И Нильс, в свой черед, избавлялся от собственного чувства заброшенности, когда до него долетал из Геттингена голос брата:
«Вот вернусь домой, передохну немного, и с удовольствием покопаюсь в математической физике, чтобы оказаться способным следить за ходом твоей мысли, особенно во всем, что касается этих крошечных электронов».
Они не скупясь сообщали друг другу о своих занятиях и планах. Разница между ними состояла только в том, что Харальду даже длинные письма не стоили никаких усилий, а Нильсу даже короткие давались ценою упрямого труда. Все того же труда нескончаемых переделок в поисках наилучшего варианта.
В семейном фольклоре сохранился рассказ Харальда о том, как однажды он увидел на Нильсовом письменном столе давно оконченное, но не отправленное письмо, и спросил брата — отчего же он медлит с отправкой? «Да что ты! — услышал Харальд в ответ. — Это же всего лишь один из первых набросков черновика!» Зная эту черту Нильса Харальд иногда в конце письма милостиво щадил его: «Вообще говоря, ты можешь и не отвечать».
Но в том-то все и дело было, что он не мог не отвечать Харальду. Не мог не писать ему! Как впоследствии не мог не писать длинных писем Маргарет Норлунд, сначала — невесте, потом — жене. Ему нужно было выговариваться. Ему необходимо было слышать собственное эхо в родственной душе. Он всегда искал понимания. И черновики его писем были того же происхождения, что варианты настоящей прозы: чтобы высказаться, надо было выразиться. Ему это не давалось сразу.
Менее всего их письма походили на обмен домашней информацией. Они размышляли вслух — друг для друга. И всегда доверительно. Даже когда расходились во вкусах и мнениях.
Это как раз тогда — в той первой разлуке летом 1909 года — Харальд писал Нильсу, как премило было бы, если б они могли вместе с матерью усесться втроем вокруг колченогого золоченого столика, чтобы «сообща почитать что-нибудь действительно хорошее». Строки звучали мечтательно, а меж тем они завершали письмо, полное решительного несогласия с Нильсовой оценкой Кьёркегора. «Почитать что-нибудь действительно хорошее» означало — «только не твоего философа-поэта!». Харальд прямо признавался, что даже не стал утруждаться чтением «Этапов на жизненном пути». Полистал и понял — это не для него. Он готов был отдать должное «надменному таланту» (или «высокомерному таланту» — каков эпитет!) автора, но и не более того.
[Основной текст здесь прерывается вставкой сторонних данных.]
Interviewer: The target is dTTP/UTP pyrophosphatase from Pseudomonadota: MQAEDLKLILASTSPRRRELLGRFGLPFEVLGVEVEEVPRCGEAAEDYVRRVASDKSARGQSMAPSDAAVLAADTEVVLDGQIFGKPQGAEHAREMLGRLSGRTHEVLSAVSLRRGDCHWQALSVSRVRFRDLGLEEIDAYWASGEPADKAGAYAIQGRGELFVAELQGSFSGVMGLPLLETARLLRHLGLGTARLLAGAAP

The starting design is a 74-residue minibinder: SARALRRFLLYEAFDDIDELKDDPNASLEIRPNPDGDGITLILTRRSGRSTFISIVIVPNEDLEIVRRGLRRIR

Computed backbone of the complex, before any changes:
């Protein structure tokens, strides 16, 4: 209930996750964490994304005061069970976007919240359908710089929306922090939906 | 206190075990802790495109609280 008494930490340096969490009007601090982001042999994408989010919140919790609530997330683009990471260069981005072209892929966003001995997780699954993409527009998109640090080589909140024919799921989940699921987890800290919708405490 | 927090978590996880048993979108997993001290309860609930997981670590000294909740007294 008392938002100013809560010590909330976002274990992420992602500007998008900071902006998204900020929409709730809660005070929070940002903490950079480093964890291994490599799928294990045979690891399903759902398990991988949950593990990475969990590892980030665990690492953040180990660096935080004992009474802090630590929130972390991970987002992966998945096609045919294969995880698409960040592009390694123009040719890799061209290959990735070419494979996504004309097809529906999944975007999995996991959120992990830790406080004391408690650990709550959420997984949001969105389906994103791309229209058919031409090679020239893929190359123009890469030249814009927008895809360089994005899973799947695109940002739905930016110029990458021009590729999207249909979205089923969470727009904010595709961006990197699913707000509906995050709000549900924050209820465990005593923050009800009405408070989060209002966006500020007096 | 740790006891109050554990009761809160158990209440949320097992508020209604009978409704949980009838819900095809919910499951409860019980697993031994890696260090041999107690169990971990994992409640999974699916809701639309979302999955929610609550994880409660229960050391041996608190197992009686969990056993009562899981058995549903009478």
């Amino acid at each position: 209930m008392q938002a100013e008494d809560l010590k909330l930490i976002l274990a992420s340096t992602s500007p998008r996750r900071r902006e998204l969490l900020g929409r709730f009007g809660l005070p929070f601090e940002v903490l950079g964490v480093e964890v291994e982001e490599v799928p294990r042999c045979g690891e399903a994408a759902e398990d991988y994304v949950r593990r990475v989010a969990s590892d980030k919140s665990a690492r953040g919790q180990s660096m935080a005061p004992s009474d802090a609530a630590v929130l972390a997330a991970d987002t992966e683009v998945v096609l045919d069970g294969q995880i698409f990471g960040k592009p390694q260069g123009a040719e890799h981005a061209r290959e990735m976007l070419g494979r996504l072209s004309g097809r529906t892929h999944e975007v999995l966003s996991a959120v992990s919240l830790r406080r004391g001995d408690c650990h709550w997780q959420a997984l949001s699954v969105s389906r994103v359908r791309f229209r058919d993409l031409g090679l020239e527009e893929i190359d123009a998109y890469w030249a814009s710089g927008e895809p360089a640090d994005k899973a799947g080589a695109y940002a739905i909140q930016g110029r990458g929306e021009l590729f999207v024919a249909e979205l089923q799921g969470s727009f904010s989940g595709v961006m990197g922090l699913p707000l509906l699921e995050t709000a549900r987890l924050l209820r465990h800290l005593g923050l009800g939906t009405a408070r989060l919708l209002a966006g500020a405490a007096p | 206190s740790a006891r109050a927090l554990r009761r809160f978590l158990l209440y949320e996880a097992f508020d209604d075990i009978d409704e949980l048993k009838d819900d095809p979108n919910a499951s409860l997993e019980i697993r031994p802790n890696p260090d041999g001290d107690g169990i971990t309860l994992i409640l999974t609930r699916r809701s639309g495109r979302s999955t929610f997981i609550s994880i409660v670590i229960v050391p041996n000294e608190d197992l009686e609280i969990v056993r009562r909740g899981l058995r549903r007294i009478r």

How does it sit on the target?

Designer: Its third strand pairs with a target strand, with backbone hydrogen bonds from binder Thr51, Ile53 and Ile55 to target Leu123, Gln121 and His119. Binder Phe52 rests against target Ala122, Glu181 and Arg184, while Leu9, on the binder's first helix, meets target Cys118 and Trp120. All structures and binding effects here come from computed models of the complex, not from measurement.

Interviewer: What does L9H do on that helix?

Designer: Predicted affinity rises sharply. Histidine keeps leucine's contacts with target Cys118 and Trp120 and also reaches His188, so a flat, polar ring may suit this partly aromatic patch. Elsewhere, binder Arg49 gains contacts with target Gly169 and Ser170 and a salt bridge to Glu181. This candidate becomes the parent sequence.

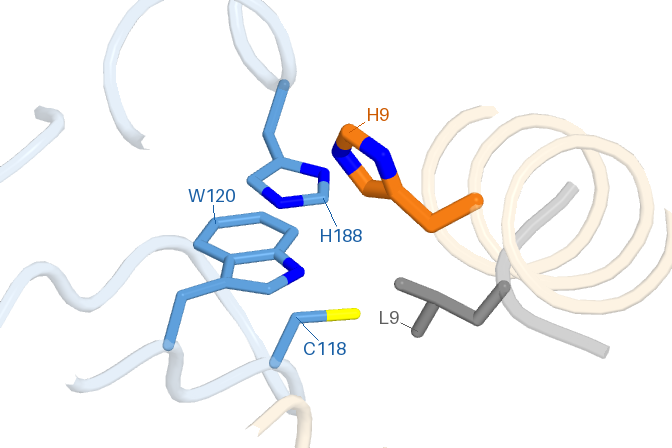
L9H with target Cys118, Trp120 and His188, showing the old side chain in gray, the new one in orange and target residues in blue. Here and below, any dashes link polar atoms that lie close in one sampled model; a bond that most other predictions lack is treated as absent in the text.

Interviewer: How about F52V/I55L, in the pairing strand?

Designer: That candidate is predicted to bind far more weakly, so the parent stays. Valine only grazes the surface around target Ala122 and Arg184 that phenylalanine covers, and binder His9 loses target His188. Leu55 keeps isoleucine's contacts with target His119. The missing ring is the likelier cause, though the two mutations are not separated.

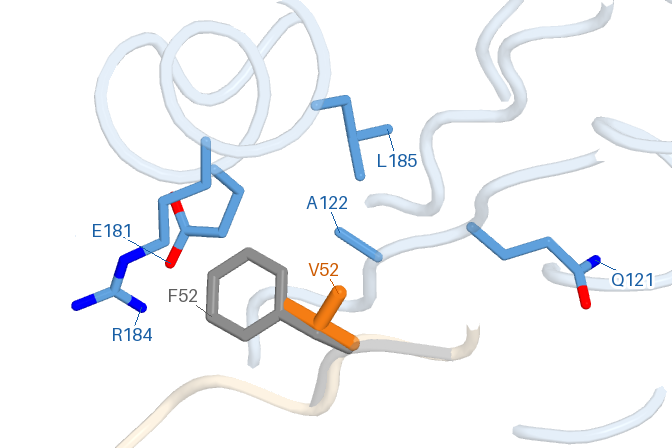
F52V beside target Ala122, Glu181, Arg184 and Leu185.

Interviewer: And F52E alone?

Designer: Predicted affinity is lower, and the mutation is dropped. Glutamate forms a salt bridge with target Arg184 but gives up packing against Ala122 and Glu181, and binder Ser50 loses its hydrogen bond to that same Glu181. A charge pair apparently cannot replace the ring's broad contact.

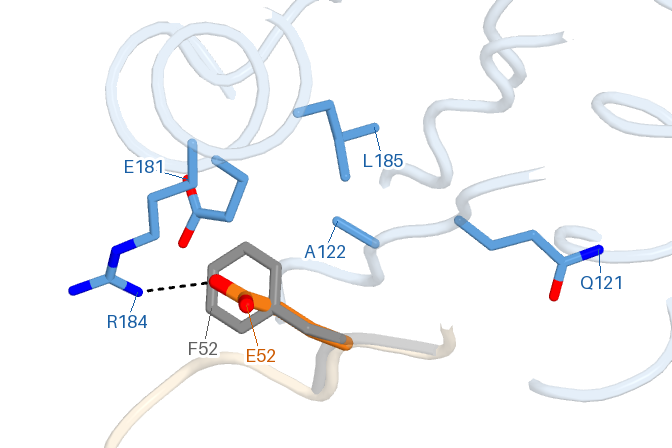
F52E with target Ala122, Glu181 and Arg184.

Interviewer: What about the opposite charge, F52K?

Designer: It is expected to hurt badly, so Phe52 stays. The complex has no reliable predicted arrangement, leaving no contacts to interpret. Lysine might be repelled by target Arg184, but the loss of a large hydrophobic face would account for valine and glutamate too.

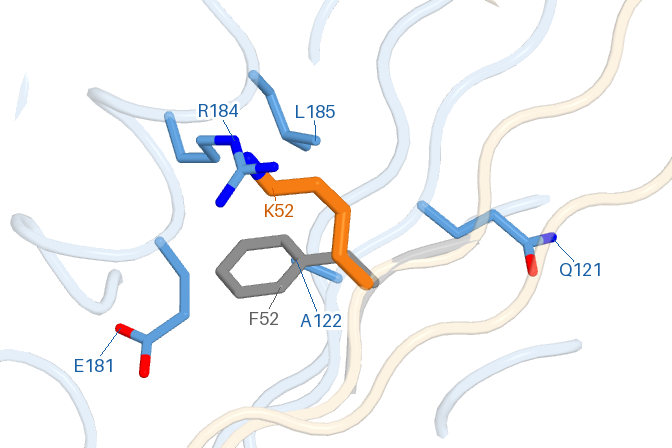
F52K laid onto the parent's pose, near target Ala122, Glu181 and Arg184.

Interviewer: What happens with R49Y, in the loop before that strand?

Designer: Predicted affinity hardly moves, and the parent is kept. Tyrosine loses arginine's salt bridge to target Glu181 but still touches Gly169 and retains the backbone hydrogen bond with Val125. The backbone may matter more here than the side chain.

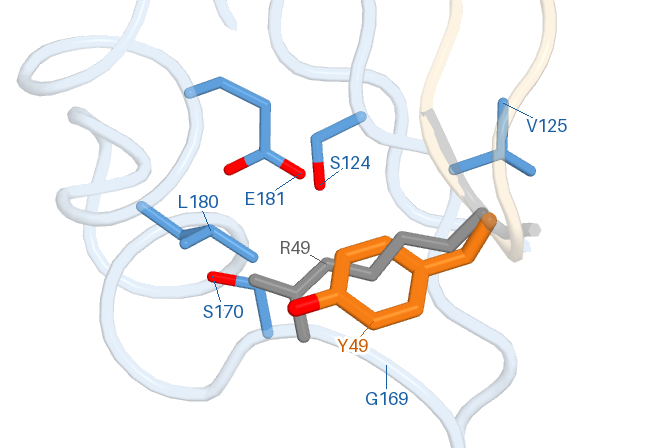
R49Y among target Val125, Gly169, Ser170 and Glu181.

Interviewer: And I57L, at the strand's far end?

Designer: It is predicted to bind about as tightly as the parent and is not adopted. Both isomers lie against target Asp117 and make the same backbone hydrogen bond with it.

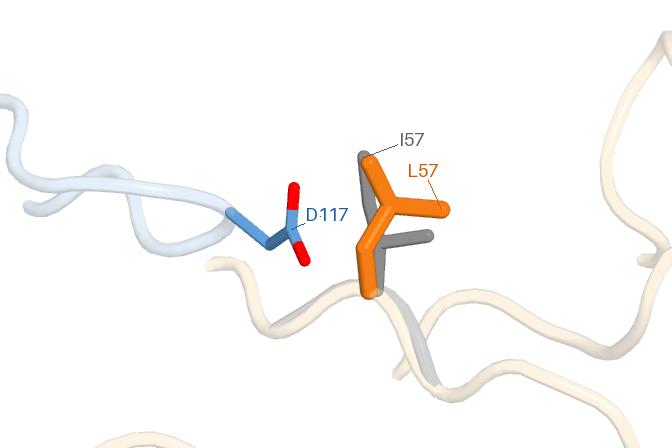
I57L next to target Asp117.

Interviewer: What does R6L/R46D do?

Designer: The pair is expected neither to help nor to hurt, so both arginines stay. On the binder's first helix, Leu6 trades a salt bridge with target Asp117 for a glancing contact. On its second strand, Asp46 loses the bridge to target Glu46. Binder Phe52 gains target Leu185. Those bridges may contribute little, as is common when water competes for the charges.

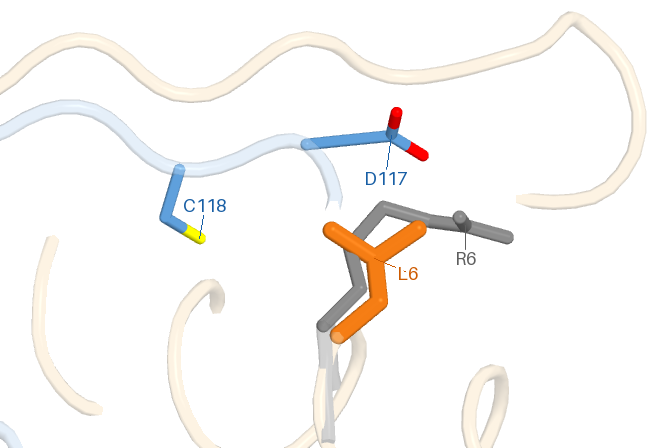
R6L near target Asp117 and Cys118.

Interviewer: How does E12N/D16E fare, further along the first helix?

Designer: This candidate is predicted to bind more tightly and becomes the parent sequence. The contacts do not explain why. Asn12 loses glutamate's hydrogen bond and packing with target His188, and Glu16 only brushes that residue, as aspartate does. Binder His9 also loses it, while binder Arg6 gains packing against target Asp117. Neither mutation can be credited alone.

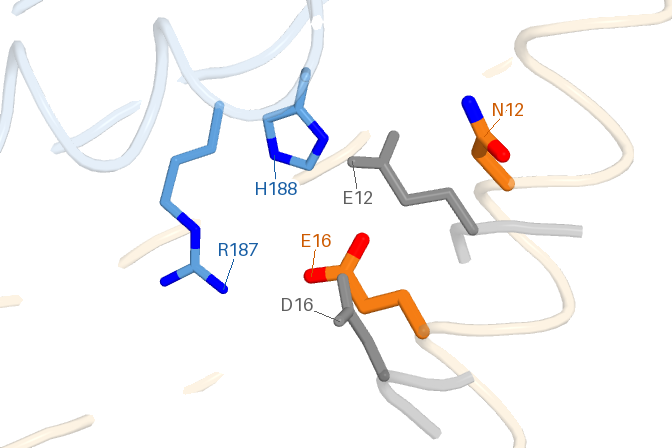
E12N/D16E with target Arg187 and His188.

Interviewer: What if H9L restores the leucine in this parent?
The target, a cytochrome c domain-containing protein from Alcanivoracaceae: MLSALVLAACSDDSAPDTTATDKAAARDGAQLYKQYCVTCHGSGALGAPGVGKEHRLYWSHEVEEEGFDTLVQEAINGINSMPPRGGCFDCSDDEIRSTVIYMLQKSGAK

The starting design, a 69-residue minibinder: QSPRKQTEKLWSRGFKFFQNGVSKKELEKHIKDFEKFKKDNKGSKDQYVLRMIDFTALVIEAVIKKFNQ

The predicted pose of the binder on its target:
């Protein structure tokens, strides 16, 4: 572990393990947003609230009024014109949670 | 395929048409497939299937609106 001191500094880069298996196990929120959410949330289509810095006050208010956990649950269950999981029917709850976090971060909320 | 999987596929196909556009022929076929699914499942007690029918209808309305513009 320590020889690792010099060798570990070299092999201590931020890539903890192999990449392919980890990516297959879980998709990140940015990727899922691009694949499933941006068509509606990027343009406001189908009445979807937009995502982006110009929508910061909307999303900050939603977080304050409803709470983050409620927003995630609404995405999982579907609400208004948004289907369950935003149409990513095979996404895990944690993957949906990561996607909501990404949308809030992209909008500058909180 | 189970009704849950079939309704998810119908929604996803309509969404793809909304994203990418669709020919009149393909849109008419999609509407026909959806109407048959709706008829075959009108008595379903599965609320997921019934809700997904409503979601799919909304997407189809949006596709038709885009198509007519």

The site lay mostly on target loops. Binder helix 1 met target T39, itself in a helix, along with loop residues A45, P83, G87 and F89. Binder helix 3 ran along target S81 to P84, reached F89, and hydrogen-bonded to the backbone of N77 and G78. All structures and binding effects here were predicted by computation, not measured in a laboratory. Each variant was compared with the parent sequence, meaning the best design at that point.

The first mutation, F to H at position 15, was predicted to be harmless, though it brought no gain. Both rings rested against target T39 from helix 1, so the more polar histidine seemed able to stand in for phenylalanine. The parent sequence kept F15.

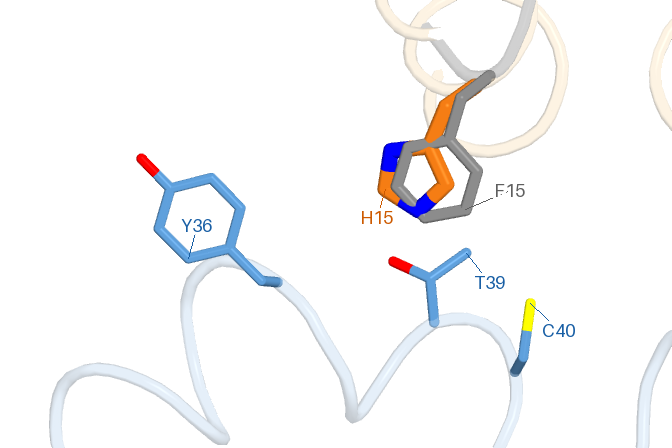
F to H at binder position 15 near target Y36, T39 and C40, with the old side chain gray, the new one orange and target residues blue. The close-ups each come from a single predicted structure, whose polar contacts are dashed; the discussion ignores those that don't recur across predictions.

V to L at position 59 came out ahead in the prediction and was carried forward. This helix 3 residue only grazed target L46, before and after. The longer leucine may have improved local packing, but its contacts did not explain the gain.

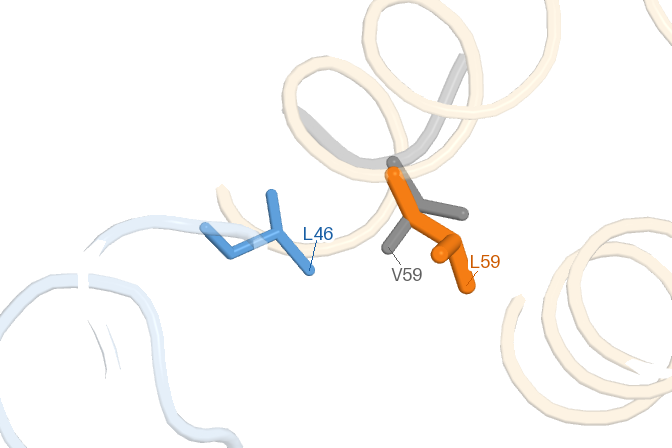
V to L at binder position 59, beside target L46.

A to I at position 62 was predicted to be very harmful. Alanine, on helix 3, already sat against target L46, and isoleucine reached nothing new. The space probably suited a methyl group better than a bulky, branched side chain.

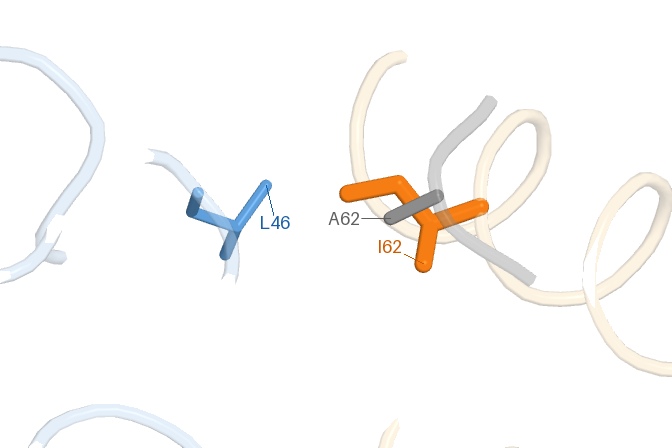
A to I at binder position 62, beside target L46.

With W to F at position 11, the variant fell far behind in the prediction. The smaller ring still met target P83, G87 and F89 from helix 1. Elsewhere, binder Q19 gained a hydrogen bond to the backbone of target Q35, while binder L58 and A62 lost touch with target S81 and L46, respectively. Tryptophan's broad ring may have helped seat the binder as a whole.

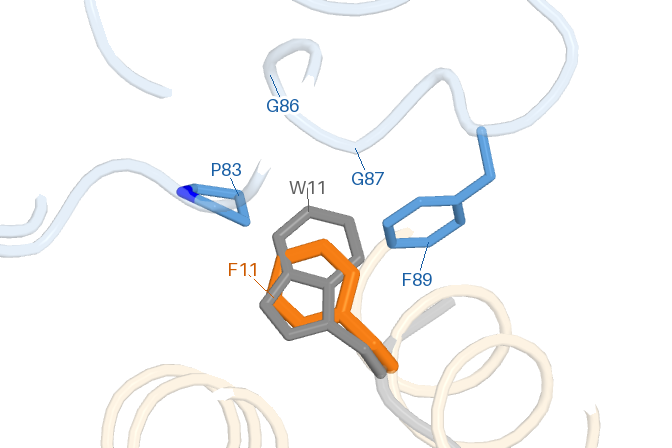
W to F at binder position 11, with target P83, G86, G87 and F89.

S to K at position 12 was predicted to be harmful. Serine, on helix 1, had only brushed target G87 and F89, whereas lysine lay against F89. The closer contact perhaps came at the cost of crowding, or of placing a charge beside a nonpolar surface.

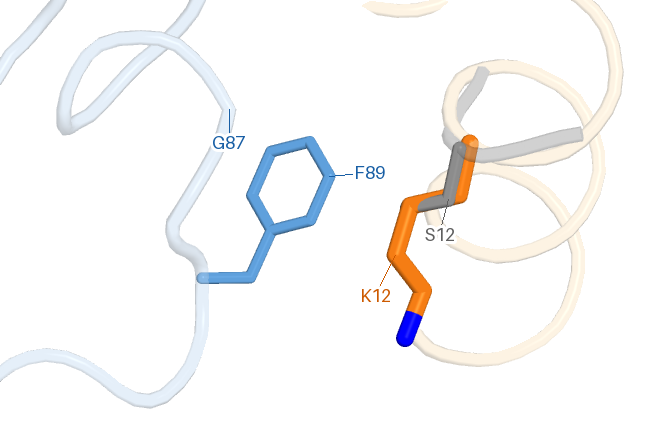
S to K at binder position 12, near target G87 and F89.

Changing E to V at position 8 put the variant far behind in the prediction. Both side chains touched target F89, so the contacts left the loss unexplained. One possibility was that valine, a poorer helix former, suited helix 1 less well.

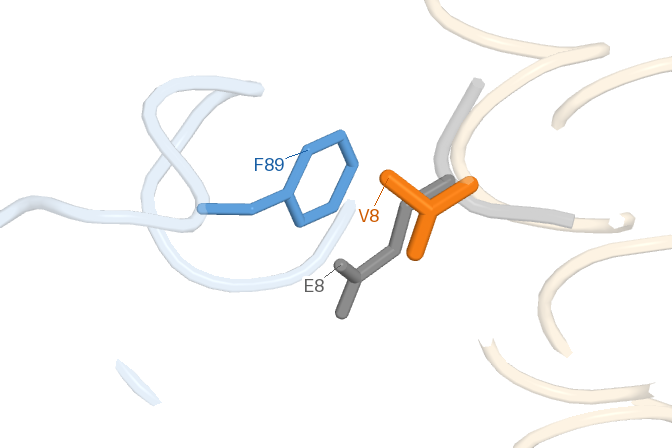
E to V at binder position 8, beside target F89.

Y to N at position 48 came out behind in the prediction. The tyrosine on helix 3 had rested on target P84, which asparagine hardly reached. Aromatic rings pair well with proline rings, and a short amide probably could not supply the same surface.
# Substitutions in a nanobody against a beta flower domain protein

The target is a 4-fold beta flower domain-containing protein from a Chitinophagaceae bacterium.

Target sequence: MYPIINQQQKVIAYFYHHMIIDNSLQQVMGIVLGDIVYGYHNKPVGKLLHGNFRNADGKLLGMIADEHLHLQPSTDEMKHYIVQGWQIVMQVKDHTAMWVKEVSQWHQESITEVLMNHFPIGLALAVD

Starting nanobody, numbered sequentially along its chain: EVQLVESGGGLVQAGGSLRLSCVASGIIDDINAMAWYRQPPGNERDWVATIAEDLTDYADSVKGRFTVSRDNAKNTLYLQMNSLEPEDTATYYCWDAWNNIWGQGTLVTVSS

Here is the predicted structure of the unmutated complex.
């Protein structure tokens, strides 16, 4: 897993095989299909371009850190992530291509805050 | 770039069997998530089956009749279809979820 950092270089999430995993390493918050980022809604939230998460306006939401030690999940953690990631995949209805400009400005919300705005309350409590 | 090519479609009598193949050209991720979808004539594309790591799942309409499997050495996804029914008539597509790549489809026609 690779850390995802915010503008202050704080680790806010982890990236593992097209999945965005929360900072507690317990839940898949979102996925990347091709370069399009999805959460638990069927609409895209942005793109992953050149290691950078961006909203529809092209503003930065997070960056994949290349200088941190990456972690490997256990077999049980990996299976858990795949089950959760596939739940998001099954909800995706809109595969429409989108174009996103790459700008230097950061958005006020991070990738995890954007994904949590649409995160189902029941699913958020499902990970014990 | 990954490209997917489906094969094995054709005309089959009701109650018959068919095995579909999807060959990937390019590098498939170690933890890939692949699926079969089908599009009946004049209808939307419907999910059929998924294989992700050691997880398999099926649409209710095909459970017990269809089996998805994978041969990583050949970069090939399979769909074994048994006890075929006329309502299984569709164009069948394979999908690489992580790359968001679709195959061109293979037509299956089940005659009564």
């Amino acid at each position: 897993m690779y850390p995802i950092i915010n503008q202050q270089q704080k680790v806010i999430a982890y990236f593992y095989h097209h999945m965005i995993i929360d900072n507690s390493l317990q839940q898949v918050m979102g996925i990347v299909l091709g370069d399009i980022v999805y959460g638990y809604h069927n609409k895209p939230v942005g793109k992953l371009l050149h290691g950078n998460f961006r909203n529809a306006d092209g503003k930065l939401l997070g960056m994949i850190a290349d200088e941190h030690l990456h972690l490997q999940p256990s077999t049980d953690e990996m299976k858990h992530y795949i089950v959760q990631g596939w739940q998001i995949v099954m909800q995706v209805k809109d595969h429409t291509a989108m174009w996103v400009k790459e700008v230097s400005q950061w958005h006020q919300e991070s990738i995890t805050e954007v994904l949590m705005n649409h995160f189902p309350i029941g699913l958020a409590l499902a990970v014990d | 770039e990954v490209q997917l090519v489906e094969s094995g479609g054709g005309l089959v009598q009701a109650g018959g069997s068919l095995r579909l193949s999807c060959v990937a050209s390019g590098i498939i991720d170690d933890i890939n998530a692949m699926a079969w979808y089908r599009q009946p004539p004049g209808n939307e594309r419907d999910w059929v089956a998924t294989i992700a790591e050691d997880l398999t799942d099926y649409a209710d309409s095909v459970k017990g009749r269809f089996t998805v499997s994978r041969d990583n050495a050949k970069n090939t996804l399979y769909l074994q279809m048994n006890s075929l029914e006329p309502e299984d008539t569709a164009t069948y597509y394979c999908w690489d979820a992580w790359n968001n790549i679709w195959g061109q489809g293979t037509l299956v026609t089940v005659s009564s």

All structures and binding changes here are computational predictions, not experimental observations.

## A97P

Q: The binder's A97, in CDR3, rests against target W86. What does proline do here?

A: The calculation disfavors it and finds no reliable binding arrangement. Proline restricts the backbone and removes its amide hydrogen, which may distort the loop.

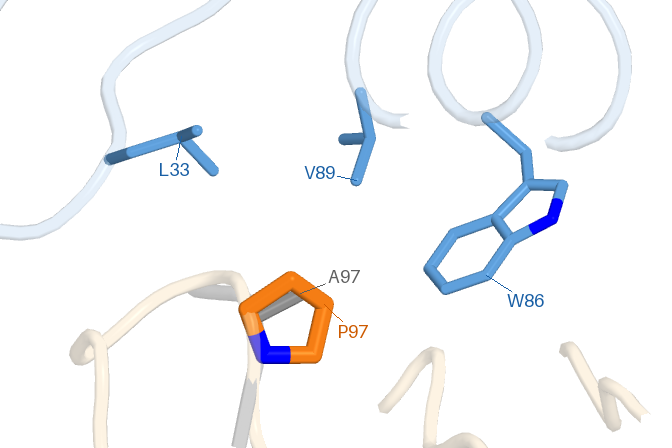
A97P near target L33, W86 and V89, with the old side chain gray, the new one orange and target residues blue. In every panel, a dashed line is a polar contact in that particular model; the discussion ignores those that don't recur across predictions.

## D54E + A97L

Он предпочитал бесспорные ценности — сказки Гофмана и прозу Гёте.
Впервые они так разошлись во мнениях.
Нильс тоже любил бесспорные ценности: со школьных лет помнил не только «Приключения датского студиозуса» Пауля Мартина Мёллера, он знал наизусть из Гёте и Шиллера, уже успел полюбить исландские саги и индийские сказки, Теккерея и Диккенса. Но бесспорное он не предпочитал спорному.
Хотя Кьёркегор, чья жизнь принадлежала первой половине XIX века (1813–1855), давно числился классиком датской литературы и датской философии, бесспорным в нем было только это: причисленность к классике. Кто-то назвал его датским Достоевским. Кто-то другой — датским Ницше. Одни почитали его пророком, другие — безумцем. Экзистенциалисты нашего века уже готовились признать его своим отцом. Он противопоставил себя Гегелю. Объективной значимости познания противопоставил ценность философских исканий только для самой ищущей личности. Он был демонстративно антинаучен:
«Гений, по существу своему, бессознателен — он не представляет доводов».
И право же, тот, кто захотел бы нарочно столкнуть молодого Нильса Бора с чем-нибудь замысловато-туманным и причудливо-вдохновенным в сфере психологии и философии, не мог бы сделать более точного выбора.
«…Видишь, как немеет язык и мысли путаются; ибо кто счастливейший, кроме несчастнейшего, и кто — несчастнейший, как не счастливейший, и что такое жизнь, как не безумие, и вера, как не сумасшествие, и надежда — как не отсрочка удара на плахе, и любовь — как не уксус для раны. …Пожелаем же ему мира и всякого счастья, и скорой смерти, и вечного забвения, и никакого воспоминания, чтобы даже память о нем не сделала несчастным другого».